THE PROBLEM →
Copy out each line below that has the word "cost" in it.

INPUT RECORDS section start

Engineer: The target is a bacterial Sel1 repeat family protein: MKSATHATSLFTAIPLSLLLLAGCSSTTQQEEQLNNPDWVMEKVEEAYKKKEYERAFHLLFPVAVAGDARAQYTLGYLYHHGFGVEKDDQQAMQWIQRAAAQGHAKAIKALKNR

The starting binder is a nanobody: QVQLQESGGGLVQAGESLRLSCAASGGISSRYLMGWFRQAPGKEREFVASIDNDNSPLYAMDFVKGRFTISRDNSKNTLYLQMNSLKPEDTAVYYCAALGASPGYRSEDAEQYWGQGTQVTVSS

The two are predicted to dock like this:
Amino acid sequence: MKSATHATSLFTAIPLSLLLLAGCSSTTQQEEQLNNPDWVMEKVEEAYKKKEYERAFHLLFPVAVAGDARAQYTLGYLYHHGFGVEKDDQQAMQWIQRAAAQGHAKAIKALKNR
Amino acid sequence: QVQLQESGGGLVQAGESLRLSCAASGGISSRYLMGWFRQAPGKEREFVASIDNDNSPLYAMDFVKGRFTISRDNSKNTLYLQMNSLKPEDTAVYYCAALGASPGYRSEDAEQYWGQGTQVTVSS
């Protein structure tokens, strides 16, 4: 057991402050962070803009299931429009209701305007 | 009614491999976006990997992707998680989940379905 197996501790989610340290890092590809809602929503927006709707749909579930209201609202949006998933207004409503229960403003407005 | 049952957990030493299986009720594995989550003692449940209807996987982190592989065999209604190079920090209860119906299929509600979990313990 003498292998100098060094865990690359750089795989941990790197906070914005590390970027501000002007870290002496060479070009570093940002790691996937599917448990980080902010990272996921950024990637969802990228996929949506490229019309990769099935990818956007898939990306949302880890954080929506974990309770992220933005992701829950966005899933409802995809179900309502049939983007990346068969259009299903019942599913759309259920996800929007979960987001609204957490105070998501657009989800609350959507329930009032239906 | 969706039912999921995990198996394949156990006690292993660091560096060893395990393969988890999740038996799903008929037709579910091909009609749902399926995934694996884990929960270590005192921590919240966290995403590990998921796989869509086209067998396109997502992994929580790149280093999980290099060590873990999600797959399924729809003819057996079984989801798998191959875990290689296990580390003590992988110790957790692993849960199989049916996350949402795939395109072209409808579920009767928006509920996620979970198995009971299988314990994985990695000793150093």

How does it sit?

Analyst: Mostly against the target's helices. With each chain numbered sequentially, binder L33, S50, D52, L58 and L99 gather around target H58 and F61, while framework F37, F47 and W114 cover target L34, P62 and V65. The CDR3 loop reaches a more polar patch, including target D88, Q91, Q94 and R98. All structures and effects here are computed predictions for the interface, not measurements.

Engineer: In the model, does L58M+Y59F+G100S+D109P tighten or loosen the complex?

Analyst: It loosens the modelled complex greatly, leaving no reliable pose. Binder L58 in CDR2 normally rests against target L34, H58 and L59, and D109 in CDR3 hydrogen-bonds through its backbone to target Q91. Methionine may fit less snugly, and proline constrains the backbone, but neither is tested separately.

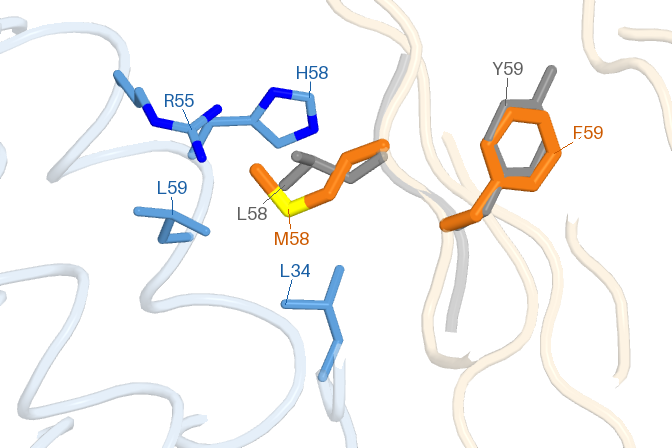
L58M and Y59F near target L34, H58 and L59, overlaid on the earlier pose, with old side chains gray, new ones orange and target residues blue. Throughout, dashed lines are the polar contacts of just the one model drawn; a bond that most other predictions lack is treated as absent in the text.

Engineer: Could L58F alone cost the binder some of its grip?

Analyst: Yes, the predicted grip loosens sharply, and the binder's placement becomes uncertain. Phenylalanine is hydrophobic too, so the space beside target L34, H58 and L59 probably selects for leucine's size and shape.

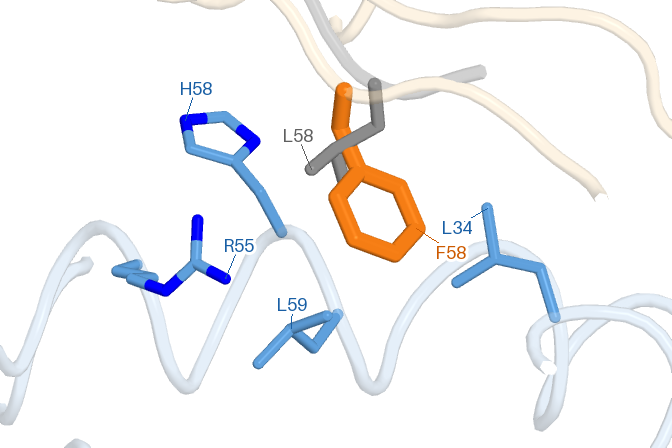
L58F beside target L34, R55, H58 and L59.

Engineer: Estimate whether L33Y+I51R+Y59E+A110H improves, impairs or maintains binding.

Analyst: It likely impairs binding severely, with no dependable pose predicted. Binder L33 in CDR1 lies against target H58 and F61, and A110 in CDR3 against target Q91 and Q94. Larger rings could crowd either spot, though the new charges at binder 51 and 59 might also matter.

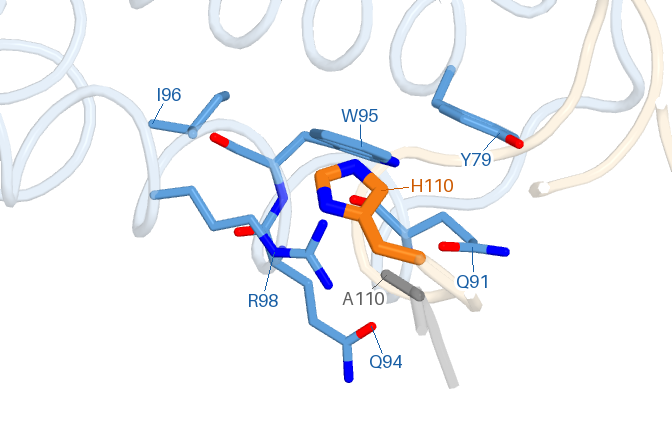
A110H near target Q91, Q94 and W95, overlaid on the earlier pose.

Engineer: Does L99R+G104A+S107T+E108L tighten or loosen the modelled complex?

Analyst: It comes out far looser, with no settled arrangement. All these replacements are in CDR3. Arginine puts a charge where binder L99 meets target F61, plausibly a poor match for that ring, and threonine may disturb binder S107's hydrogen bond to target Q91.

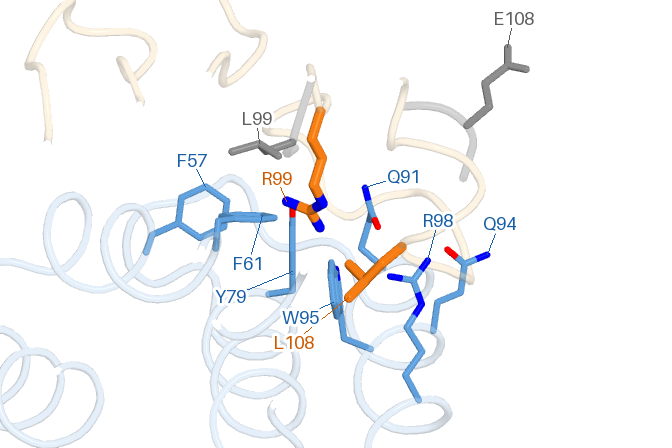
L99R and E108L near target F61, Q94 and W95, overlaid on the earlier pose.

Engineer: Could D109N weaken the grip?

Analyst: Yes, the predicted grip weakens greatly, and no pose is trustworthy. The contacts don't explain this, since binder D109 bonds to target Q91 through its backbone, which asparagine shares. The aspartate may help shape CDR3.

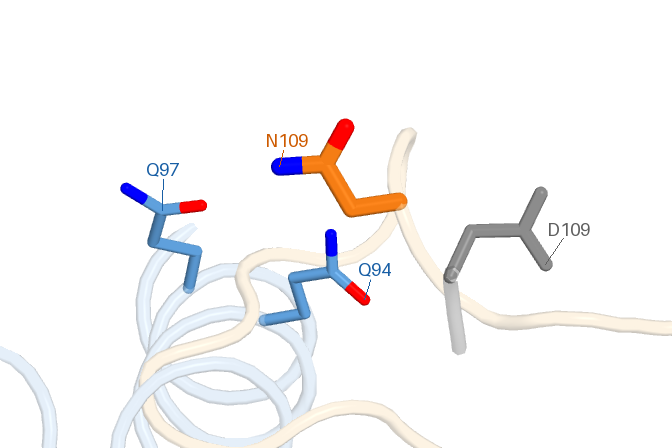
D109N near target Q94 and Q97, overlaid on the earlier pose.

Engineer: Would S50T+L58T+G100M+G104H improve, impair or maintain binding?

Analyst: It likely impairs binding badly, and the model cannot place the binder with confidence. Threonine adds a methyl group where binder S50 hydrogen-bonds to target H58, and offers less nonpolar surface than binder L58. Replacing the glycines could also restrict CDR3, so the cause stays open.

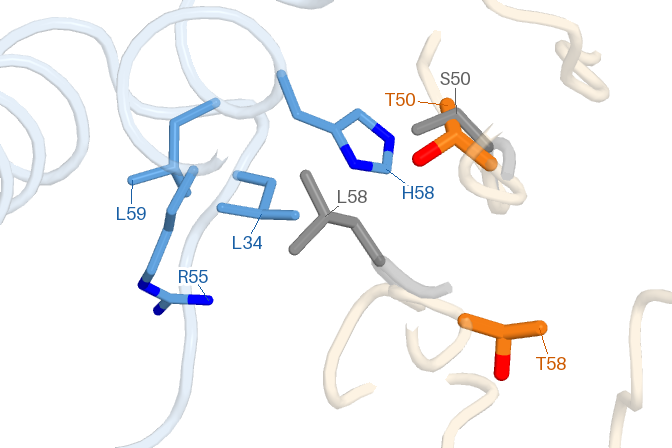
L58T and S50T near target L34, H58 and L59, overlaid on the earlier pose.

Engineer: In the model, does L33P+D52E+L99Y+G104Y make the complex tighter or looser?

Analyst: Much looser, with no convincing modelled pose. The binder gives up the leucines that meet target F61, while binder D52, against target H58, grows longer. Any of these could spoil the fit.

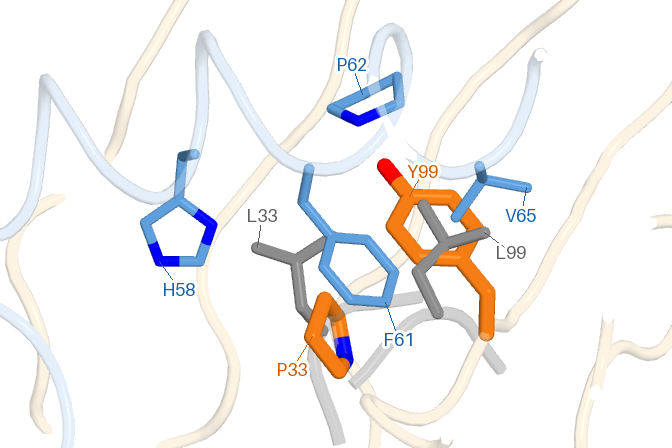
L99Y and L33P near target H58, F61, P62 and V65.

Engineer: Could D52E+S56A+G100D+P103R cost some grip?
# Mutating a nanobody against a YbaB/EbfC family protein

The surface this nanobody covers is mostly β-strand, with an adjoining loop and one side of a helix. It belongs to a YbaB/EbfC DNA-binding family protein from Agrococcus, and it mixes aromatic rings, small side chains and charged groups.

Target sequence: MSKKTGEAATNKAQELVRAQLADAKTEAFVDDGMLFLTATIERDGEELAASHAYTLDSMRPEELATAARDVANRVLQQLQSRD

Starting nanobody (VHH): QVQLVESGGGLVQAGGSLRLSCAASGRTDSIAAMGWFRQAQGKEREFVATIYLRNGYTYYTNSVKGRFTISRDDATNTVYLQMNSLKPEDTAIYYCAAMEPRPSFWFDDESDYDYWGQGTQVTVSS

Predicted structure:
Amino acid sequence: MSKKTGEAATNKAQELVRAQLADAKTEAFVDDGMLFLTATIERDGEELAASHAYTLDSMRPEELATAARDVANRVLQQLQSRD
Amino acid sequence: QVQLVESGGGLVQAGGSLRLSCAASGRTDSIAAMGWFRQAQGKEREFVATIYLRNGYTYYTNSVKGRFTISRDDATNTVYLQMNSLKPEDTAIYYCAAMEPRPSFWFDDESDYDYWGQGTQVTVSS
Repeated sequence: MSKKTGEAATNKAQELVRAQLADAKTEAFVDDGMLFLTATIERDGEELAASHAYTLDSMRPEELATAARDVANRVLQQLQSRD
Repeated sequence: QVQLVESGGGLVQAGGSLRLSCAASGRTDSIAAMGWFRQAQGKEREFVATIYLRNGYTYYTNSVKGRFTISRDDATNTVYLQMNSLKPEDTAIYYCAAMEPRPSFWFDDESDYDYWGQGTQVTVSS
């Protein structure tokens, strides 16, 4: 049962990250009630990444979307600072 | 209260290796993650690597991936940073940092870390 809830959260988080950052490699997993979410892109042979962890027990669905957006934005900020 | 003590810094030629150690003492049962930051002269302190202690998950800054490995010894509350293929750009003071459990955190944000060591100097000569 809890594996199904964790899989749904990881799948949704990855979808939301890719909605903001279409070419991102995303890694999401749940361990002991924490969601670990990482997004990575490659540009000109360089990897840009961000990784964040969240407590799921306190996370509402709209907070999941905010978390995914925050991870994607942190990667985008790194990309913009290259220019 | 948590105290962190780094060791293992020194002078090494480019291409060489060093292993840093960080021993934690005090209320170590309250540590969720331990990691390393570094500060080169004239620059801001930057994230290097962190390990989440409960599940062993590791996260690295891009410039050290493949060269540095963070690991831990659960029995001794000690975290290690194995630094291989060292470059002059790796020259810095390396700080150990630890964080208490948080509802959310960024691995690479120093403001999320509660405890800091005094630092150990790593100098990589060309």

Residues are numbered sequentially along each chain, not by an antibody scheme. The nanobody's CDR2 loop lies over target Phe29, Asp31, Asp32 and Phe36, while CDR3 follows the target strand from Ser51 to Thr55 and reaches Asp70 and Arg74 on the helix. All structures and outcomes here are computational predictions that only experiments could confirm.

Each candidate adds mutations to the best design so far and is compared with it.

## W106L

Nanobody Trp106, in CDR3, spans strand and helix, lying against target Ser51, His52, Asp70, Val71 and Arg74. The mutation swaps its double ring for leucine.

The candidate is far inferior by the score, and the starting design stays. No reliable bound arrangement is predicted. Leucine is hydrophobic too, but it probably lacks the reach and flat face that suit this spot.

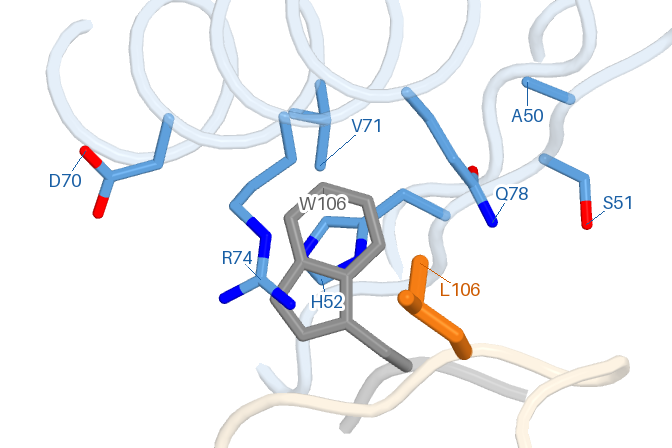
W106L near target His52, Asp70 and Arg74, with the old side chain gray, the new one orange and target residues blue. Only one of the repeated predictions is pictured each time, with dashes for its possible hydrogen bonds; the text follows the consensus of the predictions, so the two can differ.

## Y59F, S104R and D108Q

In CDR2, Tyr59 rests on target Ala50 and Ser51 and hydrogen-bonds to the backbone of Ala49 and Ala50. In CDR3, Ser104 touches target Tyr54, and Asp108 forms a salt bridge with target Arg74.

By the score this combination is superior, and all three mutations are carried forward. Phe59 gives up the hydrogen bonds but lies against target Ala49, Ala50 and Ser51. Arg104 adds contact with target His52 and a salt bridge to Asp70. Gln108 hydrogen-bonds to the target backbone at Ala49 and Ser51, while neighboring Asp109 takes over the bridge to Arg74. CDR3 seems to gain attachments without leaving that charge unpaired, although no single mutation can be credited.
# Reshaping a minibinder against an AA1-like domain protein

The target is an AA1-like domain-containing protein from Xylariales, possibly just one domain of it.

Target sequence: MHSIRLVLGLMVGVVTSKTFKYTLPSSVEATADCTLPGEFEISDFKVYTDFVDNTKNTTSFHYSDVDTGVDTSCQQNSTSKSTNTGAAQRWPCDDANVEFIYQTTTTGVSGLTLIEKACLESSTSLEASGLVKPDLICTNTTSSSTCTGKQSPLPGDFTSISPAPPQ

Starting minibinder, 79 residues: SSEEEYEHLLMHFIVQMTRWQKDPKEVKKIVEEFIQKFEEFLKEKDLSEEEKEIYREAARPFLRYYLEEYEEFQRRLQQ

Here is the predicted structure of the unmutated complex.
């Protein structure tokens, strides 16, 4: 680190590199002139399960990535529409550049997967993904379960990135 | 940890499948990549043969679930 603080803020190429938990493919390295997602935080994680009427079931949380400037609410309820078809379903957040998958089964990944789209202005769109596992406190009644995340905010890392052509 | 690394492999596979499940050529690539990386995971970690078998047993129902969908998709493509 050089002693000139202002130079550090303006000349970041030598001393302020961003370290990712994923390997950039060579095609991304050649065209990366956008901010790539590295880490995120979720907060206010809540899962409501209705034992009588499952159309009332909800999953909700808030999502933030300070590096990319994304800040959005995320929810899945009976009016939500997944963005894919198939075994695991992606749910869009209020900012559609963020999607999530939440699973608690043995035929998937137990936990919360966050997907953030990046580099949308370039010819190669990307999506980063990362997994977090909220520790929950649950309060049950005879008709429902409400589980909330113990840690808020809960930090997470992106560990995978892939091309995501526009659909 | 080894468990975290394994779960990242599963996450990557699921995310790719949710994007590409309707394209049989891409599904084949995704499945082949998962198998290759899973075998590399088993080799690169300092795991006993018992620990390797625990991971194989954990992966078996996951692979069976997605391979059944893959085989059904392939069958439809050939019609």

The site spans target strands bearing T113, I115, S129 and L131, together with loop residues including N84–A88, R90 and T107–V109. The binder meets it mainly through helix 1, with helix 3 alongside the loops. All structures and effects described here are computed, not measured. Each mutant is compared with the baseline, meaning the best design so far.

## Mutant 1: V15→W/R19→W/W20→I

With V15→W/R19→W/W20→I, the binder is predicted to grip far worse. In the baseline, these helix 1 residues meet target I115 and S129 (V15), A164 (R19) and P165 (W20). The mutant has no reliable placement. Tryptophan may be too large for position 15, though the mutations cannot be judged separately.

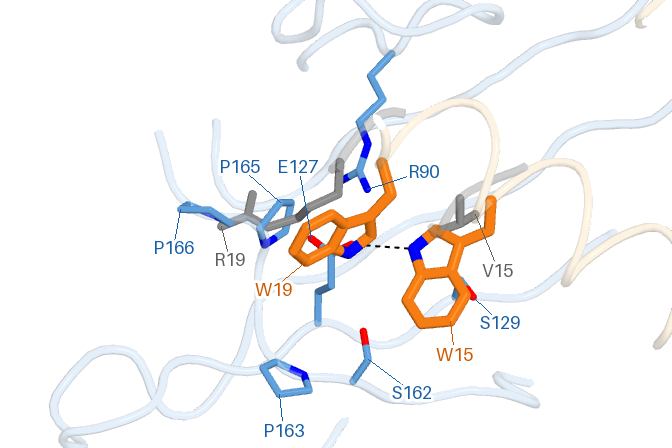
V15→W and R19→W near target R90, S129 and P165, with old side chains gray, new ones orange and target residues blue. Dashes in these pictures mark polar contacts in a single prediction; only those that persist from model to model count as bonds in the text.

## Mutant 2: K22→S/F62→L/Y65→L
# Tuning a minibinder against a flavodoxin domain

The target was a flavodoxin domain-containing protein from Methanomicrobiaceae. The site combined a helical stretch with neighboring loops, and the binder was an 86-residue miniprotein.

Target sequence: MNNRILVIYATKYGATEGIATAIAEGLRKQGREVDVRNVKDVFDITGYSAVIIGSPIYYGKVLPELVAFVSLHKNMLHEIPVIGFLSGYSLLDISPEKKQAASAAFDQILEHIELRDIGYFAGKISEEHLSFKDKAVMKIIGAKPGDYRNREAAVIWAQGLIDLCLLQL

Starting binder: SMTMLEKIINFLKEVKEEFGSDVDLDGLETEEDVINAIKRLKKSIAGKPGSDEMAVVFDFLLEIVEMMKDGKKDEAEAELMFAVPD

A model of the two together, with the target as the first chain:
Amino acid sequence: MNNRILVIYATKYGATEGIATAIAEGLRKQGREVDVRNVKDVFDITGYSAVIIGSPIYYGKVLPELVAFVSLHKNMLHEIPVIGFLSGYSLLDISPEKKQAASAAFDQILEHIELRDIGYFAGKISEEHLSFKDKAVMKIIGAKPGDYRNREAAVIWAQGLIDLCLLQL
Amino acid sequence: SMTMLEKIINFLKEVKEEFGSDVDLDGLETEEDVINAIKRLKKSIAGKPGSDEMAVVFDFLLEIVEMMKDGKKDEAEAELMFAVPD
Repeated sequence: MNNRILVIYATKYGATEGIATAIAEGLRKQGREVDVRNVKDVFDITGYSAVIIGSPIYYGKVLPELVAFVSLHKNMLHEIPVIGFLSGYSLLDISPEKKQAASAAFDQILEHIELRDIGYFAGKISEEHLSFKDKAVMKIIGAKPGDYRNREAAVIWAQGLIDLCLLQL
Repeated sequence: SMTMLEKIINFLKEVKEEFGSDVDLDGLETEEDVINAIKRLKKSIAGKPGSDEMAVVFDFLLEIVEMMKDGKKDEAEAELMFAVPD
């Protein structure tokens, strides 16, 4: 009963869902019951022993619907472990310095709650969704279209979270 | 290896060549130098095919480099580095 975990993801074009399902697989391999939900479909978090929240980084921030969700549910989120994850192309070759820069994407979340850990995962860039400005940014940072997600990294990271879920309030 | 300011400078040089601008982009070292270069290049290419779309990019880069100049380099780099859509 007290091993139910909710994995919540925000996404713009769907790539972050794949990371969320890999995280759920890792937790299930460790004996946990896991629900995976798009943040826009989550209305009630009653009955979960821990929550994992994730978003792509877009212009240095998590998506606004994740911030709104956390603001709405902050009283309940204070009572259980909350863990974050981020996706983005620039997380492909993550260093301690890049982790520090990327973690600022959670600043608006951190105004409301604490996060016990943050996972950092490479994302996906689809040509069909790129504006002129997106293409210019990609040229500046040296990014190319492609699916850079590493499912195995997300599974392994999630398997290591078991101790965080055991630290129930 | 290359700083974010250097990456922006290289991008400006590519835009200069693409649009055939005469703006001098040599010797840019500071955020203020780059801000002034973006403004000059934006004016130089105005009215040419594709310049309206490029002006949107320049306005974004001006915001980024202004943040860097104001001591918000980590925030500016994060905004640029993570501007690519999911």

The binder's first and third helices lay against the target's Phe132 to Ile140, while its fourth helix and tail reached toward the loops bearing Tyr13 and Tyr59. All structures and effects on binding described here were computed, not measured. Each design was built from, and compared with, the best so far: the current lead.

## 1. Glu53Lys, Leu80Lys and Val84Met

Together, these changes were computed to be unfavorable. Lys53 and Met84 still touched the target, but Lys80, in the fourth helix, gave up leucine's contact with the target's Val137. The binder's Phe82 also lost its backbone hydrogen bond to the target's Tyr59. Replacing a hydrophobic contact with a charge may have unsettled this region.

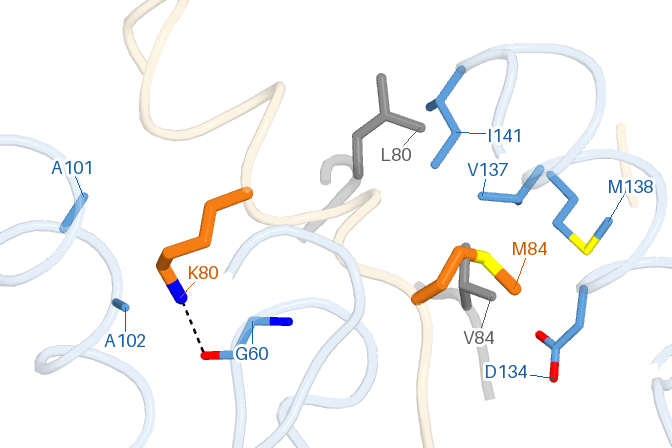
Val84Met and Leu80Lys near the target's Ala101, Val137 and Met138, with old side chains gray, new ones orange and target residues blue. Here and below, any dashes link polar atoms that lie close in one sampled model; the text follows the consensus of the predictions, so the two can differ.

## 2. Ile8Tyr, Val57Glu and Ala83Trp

INPUT RECORDS section end

THE COMPLETED TASK →
Engineer: Could L58F alone cost the binder some of its grip?
Engineer: Could D52E+S56A+G100D+P103R cost some grip?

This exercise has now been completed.